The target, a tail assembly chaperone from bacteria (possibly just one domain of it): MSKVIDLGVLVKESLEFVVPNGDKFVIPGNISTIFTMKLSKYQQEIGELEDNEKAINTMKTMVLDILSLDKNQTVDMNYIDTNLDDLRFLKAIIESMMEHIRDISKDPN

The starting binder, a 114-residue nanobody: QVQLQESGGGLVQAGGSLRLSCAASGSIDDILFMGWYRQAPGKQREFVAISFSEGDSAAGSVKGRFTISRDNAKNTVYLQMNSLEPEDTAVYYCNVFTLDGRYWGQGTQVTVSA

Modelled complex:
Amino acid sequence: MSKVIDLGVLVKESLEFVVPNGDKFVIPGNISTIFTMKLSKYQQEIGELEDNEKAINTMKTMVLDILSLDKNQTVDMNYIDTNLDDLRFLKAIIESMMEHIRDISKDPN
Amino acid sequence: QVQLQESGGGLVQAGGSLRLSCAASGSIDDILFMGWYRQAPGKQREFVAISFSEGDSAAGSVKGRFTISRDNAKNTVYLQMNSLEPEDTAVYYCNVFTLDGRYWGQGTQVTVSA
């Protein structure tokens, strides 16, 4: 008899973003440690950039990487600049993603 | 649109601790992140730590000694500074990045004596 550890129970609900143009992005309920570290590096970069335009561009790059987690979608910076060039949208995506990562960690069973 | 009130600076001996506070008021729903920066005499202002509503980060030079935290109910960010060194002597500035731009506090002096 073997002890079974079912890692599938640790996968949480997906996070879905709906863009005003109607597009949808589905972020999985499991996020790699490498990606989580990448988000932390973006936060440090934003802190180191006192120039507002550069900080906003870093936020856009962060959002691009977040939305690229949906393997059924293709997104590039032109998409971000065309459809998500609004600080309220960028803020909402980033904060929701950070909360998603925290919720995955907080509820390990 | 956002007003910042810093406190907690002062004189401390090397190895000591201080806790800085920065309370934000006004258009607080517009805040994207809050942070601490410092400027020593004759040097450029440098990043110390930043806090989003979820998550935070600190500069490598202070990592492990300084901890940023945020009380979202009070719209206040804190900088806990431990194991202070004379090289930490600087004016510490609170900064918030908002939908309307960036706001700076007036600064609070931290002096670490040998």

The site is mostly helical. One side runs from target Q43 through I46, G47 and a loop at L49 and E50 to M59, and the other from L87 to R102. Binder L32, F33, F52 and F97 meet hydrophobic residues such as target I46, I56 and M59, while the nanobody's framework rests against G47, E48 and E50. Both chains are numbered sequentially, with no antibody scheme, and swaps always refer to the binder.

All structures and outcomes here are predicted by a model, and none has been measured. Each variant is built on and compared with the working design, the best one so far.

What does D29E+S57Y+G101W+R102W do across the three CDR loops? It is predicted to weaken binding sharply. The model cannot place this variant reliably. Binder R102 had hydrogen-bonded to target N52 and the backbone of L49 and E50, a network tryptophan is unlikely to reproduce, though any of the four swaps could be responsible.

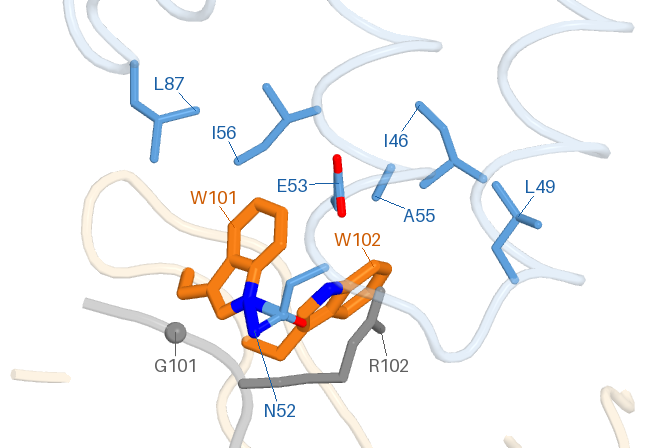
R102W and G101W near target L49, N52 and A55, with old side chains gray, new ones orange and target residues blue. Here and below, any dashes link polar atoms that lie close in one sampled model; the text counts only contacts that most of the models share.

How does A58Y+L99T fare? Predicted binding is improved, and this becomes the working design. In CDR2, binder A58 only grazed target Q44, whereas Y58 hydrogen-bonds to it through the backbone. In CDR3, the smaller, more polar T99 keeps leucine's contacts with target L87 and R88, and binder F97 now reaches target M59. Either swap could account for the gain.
====
▶ **Exercise**
Wherever the word "this" turns up in the material, copy the whole line.

▶ **Reply to the task**
What does D29E+S57Y+G101W+R102W do across the three CDR loops? It is predicted to weaken binding sharply. The model cannot place this variant reliably. Binder R102 had hydrogen-bonded to target N52 and the backbone of L49 and E50, a network tryptophan is unlikely to reproduce, though any of the four swaps could be responsible.
How does A58Y+L99T fare? Predicted binding is improved, and this becomes the working design. In CDR2, binder A58 only grazed target Q44, whereas Y58 hydrogen-bonds to it through the backbone. In CDR3, the smaller, more polar T99 keeps leucine's contacts with target L87 and R88, and binder F97 now reaches target M59. Either swap could account for the gain.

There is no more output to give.